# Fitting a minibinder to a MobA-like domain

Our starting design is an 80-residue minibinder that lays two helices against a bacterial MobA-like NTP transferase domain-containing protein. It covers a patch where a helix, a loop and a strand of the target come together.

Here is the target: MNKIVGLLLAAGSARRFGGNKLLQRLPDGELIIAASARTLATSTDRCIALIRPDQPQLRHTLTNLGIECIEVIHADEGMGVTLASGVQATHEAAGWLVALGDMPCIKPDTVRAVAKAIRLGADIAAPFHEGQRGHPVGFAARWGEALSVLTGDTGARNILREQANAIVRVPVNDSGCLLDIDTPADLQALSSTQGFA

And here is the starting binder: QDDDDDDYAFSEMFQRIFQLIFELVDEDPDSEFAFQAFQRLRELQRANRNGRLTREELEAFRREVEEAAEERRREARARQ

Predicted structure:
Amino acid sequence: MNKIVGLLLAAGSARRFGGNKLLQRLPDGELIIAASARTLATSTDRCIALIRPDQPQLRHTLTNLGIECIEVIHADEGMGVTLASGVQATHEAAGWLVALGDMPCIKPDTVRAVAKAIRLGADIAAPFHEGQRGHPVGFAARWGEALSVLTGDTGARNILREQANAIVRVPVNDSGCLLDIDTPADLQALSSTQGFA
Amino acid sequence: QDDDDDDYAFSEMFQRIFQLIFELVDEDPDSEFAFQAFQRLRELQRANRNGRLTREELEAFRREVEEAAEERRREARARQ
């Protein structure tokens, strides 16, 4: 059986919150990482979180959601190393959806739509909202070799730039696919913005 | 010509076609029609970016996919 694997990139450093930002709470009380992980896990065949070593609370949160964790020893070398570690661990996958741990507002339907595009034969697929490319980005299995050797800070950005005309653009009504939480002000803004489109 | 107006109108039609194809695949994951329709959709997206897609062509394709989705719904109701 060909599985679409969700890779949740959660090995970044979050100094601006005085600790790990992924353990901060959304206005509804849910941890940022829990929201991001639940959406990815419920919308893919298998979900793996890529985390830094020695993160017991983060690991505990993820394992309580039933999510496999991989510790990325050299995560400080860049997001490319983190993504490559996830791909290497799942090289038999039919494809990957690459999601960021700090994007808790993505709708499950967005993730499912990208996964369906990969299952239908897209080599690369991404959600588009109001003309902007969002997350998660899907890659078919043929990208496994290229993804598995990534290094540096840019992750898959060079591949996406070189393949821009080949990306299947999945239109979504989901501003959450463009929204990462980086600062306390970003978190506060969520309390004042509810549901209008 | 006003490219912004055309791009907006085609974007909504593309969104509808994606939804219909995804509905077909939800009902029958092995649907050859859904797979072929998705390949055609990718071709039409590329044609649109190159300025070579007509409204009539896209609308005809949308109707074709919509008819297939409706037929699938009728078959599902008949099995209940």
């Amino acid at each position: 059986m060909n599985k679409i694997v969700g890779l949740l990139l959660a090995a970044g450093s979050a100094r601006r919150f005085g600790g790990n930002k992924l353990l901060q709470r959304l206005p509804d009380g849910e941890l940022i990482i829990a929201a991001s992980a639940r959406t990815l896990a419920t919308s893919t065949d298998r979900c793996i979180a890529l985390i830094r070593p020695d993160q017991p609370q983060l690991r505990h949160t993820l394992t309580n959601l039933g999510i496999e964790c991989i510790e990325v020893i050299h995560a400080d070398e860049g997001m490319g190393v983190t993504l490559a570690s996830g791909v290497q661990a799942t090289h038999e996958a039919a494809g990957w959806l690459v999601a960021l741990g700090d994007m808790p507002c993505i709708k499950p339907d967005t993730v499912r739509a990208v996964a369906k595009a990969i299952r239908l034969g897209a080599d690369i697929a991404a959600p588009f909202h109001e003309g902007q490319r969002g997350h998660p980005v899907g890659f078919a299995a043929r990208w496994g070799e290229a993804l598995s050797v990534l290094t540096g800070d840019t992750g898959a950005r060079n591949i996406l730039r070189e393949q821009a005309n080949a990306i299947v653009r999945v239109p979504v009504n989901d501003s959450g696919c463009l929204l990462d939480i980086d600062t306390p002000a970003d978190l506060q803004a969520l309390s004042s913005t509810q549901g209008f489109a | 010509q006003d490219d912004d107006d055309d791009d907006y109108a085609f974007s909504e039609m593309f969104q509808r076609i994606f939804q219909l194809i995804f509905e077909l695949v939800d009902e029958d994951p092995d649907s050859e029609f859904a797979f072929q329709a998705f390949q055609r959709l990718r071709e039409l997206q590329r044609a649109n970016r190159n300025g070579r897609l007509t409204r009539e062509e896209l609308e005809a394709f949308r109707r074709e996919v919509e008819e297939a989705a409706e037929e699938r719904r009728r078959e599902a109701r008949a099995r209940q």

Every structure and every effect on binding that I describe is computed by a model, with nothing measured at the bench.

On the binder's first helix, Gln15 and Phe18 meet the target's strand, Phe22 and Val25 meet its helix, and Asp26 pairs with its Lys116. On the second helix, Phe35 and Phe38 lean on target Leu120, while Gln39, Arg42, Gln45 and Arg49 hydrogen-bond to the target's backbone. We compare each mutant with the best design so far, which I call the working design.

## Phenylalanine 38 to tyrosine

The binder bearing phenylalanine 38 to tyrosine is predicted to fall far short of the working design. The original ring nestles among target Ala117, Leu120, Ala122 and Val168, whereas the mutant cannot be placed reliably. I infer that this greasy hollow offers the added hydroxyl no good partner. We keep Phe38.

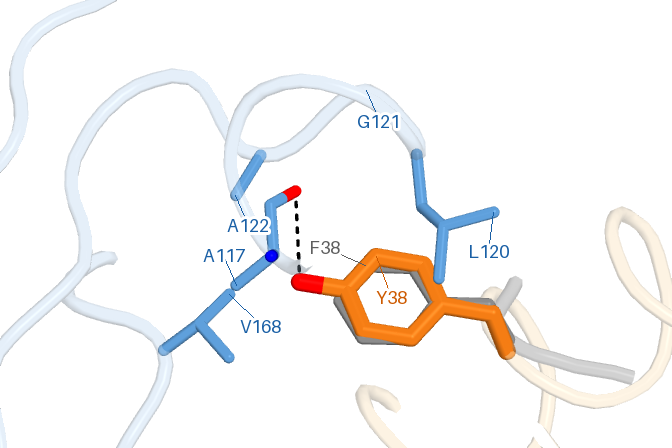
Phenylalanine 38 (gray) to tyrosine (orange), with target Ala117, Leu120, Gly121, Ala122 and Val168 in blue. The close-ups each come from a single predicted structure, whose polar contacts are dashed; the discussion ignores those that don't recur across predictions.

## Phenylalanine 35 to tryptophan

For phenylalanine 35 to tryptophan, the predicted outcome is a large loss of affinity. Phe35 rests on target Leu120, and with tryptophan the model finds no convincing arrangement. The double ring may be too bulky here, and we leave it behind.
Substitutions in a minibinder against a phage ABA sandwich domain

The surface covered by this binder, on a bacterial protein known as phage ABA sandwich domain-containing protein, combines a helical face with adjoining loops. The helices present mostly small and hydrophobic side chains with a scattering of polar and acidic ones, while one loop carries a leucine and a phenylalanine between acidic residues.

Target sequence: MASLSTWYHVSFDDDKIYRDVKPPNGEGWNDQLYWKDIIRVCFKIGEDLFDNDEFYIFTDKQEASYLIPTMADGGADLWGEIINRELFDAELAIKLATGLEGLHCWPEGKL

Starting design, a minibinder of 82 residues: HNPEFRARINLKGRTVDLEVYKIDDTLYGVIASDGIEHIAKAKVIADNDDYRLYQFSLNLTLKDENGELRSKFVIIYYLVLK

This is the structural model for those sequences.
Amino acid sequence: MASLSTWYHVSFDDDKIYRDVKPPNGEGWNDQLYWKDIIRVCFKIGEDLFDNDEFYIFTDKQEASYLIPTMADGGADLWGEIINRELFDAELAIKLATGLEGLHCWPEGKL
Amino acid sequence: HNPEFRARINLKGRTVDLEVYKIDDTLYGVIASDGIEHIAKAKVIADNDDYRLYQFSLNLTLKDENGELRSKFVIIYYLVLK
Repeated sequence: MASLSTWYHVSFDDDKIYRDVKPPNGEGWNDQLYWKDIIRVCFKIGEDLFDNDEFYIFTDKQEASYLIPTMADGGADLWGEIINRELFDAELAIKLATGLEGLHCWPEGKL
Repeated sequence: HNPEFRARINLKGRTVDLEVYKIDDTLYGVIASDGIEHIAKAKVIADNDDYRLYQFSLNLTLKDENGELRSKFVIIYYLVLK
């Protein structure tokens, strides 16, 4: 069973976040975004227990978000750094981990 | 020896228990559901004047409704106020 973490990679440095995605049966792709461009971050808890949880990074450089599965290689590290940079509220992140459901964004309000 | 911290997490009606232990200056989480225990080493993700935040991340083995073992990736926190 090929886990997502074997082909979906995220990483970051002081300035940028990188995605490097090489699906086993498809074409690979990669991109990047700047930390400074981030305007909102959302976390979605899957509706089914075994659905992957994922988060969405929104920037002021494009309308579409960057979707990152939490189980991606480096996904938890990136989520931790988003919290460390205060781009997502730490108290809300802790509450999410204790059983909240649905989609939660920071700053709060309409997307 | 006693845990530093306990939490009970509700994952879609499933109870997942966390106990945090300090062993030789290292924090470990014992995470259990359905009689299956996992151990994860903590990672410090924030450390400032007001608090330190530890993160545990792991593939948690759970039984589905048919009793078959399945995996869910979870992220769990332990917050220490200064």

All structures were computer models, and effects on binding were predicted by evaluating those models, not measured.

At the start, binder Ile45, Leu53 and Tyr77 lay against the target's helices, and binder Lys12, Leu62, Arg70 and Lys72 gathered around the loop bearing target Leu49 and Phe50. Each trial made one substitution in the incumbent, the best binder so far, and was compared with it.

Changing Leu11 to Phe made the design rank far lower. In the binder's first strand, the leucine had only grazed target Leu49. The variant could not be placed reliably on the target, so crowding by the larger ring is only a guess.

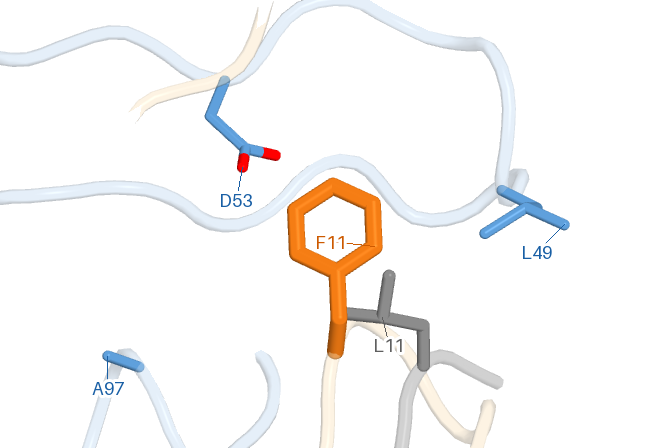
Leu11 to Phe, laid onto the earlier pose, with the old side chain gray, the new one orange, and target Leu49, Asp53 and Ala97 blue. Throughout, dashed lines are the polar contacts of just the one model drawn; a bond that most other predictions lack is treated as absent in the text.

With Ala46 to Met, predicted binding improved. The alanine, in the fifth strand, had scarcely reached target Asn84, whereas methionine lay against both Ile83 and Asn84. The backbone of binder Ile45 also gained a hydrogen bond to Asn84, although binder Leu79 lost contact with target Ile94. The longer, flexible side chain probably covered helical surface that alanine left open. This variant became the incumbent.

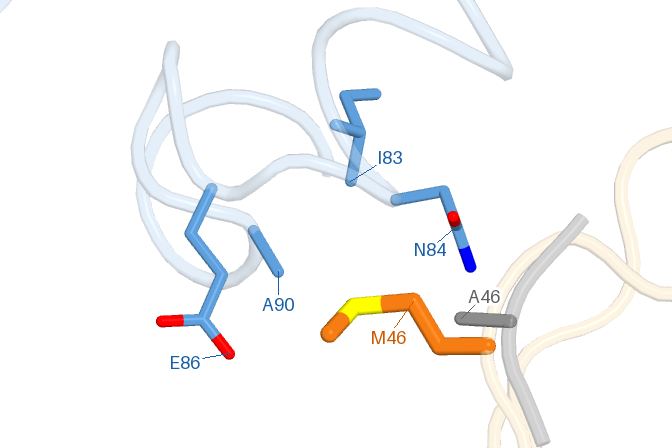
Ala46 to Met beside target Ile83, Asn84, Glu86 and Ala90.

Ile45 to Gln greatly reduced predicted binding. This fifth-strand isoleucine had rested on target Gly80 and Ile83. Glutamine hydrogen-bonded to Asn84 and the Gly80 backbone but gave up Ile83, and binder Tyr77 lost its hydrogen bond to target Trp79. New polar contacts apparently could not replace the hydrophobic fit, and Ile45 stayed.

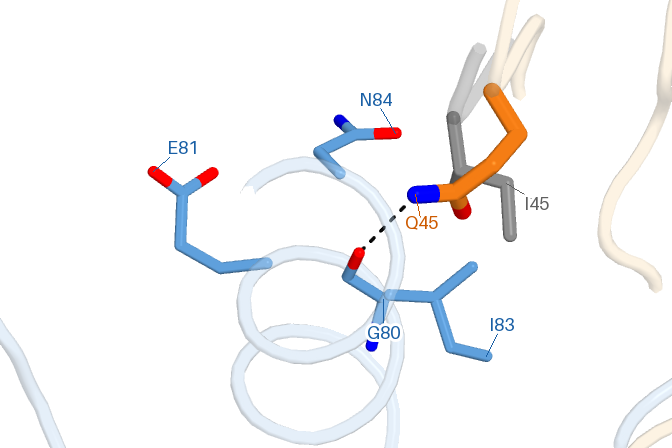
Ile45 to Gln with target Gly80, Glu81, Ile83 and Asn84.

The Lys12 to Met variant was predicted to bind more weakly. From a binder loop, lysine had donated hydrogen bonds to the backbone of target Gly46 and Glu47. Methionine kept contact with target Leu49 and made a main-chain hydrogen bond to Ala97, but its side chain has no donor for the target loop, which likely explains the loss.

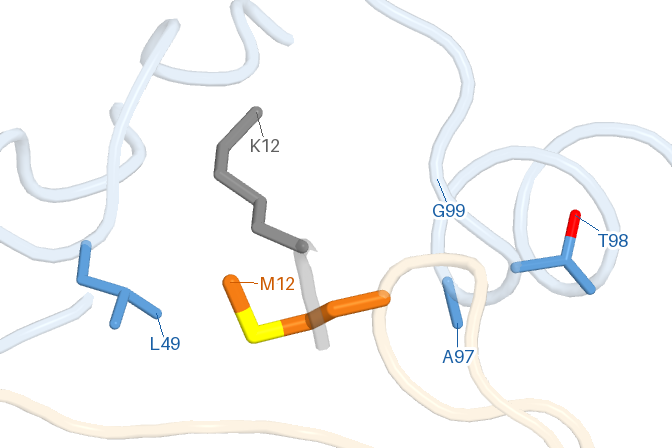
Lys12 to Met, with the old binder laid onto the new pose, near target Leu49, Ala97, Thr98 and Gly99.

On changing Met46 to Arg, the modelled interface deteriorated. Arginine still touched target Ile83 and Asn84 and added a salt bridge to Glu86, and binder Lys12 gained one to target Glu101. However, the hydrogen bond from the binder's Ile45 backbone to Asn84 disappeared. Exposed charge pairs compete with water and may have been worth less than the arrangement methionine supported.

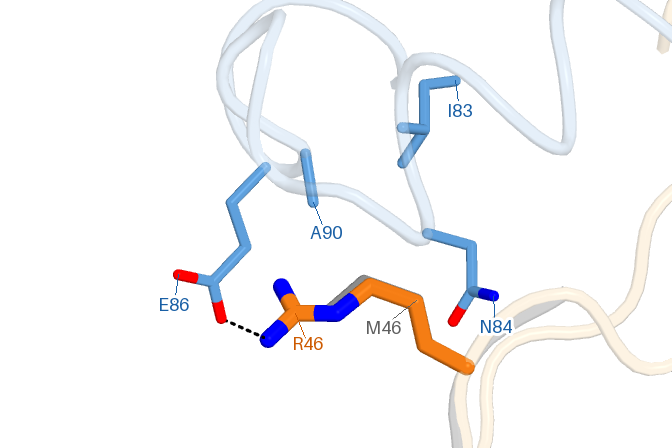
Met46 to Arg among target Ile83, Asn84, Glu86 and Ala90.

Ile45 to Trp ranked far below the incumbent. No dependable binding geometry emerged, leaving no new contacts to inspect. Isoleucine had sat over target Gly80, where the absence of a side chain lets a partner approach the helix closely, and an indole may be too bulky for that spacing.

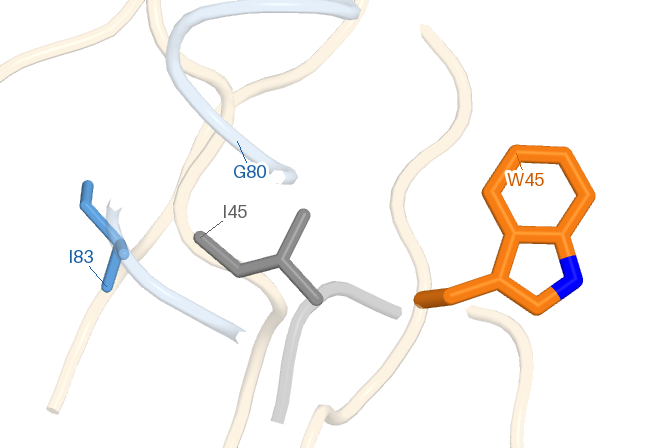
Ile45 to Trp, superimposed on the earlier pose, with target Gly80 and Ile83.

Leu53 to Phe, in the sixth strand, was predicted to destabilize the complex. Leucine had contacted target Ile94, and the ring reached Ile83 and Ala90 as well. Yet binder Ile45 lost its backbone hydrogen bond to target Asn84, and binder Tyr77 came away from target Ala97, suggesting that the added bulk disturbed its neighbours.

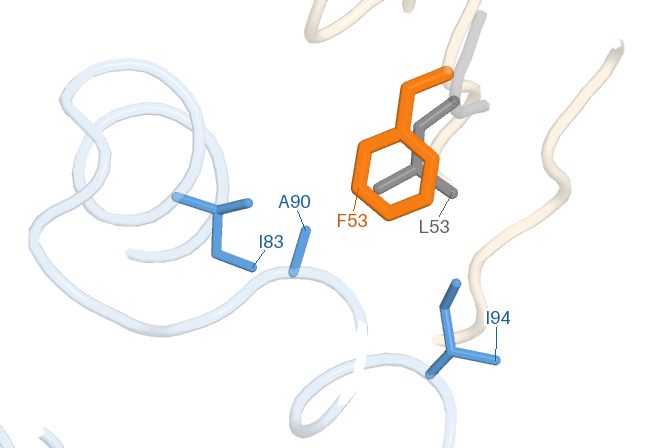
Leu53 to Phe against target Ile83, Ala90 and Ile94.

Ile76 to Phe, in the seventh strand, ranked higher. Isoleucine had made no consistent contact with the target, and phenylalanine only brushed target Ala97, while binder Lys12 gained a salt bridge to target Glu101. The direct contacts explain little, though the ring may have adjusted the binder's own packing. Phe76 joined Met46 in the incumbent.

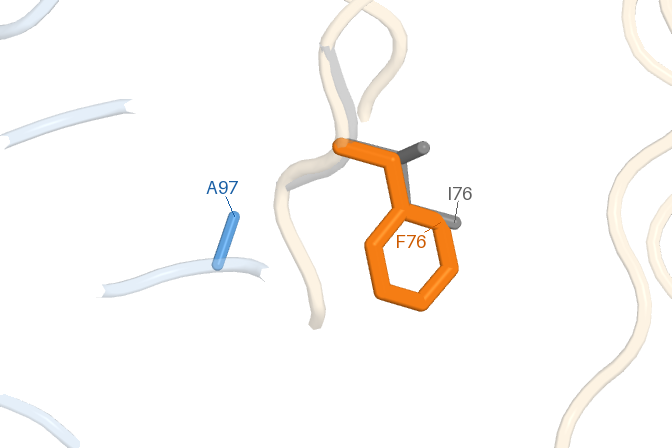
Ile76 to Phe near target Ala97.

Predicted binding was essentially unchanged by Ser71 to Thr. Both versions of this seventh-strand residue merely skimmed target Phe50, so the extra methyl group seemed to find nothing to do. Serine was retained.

==============================

**Exercise**
When you reach the line holding "Ile45 to Gln with" in the listing above, begin retyping exactly, and stop once the line holding "Leu53 to Phe against" is done; pictures stay out.

**Answer box**
Ile45 to Gln with target Gly80, Glu81, Ile83 and Asn84.

The Lys12 to Met variant was predicted to bind more weakly. From a binder loop, lysine had donated hydrogen bonds to the backbone of target Gly46 and Glu47. Methionine kept contact with target Leu49 and made a main-chain hydrogen bond to Ala97, but its side chain has no donor for the target loop, which likely explains the loss.

Lys12 to Met, with the old binder laid onto the new pose, near target Leu49, Ala97, Thr98 and Gly99.

On changing Met46 to Arg, the modelled interface deteriorated. Arginine still touched target Ile83 and Asn84 and added a salt bridge to Glu86, and binder Lys12 gained one to target Glu101. However, the hydrogen bond from the binder's Ile45 backbone to Asn84 disappeared. Exposed charge pairs compete with water and may have been worth less than the arrangement methionine supported.

Met46 to Arg among target Ile83, Asn84, Glu86 and Ala90.

Ile45 to Trp ranked far below the incumbent. No dependable binding geometry emerged, leaving no new contacts to inspect. Isoleucine had sat over target Gly80, where the absence of a side chain lets a partner approach the helix closely, and an indole may be too bulky for that spacing.

Ile45 to Trp, superimposed on the earlier pose, with target Gly80 and Ile83.

Leu53 to Phe, in the sixth strand, was predicted to destabilize the complex. Leucine had contacted target Ile94, and the ring reached Ile83 and Ala90 as well. Yet binder Ile45 lost its backbone hydrogen bond to target Asn84, and binder Tyr77 came away from target Ala97, suggesting that the added bulk disturbed its neighbours.

Leu53 to Phe against target Ile83, Ala90 and Ile94.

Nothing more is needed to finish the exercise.